Hong Kong's secret strength

Dennis R Redmond dredmond at OREGON.UOREGON.EDU
Sat Aug 1 18:36:15 PDT 1998


On Sat, 1 Aug 1998, Chris Burford wrote:


> The reason therefore why the Hong Kong dollar and the economy is steady
> when countries varying from Indonesia to Japan are buckling, is because of
> the fundamentals.

True, but those fundamentals are looking weaker and weaker as we speak. HK GDP growth is down to 2% or so, from an average of 6-8% in the 1990s; loan growth has slowed dramatically, as has overall bank lending since the 1995-97 period. This doesn't mean HK is doomed (for one thing, real interest rates are still pretty low), but you'll note that Singapore, a city-state at least as competitive as HK, has allowed its currency to depreciate 20% over the past year, and Singapore is consequently growing faster than HK, so those high interest rates are starting to bite. If mainland China goes into recession, HK will probably have to scrap the dollar peg.

One historical note here: HK's dollar-based exchange system was actually put into practice only in 1983. Before that, the HK$ was linked to the British pound sterling, whose decline nicely helped out HK exporters; during the Seventies, the HK$ was free-floating, and depreciated from 4 to the US dollar to around 9 to the buck. It was only when Deng unleashed the mainland's export drive in the late Seventies that HK turned into a financial metropole, and consequently adopted the dollar peg.


> Hong Kong for a city state of 6 million has massive reserves of the
> order of $30 billion

HK's bankers say forex reserves are around $80 billion, which confirms your point.


> Thus even this year the new governor has announced the building of 87
> thousand dwellings a year. This is a massive countercyclical intervention
> in the economy, when you compare the fact that the rate of new houses in
> England with ten times the population is of the order of 150 thousand a
> year only.

Yes, and the monetary authorities are also, interestingly enough, pushing for more mortgage lending for local residents; evidently the idea is to offset declining Asia investments with homegrown investment, a smart move. HK is becoming a consumer society just like the rest of the First World. Check out this interesting tidbit from the Hong Kong Monetary Authority's website (www.info.gov.hk/hkma, under "Monetary System"):

"In managing the Exchange Fund, the HKMA employs an internal management team as well as a group of external fund managers.

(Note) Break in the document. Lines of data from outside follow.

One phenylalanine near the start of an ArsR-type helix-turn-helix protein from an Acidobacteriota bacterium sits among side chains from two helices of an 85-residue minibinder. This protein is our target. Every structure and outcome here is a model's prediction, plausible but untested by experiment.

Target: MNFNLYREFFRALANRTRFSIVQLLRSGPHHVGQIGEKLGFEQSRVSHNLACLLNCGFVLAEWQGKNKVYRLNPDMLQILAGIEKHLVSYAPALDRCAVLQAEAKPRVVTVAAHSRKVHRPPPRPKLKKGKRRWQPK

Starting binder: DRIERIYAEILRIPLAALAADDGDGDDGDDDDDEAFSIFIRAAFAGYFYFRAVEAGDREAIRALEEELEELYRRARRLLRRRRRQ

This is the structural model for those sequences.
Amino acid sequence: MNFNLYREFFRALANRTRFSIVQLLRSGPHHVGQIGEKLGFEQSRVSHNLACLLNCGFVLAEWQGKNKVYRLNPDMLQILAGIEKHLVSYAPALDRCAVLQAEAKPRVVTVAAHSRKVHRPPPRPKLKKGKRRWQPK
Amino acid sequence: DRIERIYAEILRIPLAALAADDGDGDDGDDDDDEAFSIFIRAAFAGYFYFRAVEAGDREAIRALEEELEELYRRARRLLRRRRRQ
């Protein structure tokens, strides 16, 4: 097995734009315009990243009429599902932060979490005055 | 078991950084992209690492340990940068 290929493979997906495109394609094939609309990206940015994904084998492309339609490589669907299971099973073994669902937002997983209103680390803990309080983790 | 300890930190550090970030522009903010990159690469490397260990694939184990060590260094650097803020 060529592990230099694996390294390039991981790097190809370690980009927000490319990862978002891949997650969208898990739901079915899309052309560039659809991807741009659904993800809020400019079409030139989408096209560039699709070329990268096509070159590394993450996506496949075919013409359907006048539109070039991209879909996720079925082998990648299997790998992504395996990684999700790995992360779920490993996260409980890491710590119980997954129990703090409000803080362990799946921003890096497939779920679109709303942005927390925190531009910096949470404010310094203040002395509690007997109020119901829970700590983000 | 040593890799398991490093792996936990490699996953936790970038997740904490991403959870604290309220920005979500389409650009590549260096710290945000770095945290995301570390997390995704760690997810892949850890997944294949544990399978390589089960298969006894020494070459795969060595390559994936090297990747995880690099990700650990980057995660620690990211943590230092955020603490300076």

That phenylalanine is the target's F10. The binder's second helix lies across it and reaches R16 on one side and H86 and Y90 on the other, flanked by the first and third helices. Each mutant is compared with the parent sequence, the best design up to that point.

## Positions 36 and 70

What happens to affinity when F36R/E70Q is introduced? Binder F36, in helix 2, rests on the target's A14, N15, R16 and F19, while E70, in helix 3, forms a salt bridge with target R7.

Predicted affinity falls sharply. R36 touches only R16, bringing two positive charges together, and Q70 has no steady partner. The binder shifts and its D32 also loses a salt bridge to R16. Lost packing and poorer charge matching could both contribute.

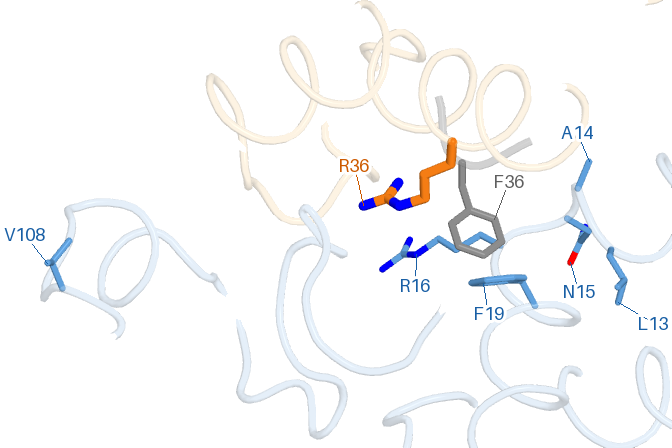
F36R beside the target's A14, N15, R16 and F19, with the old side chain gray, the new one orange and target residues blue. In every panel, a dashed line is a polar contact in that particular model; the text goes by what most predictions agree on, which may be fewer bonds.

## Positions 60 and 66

About three quarters of the assets of the Exchange Fund are managed internally, with the remaining one quarter managed by the external managers. The HKMA continues to strengthen both the depth and breadth of its internal management and to upgrade the utilization of its external managers.

The internal management of the assets of the Exchange Fund is conducted by HKMA's Direct Investment Division, which invests the funds under its management in three separate portfolios: a Hedging Portfolio comprising of assets as a hedge against the interest-bearing liabilities of the Fund; a Liquidity Portfolio of reserves to meet market operational needs and an Investment Portfolio engaged in longer-term investments to preserve the value of the Fund for the future benefit of the people of Hong Kong."

Pretty interesting, eh? Sounds more like Singapore's managed markets than the casino banking espoused by the neoliberals.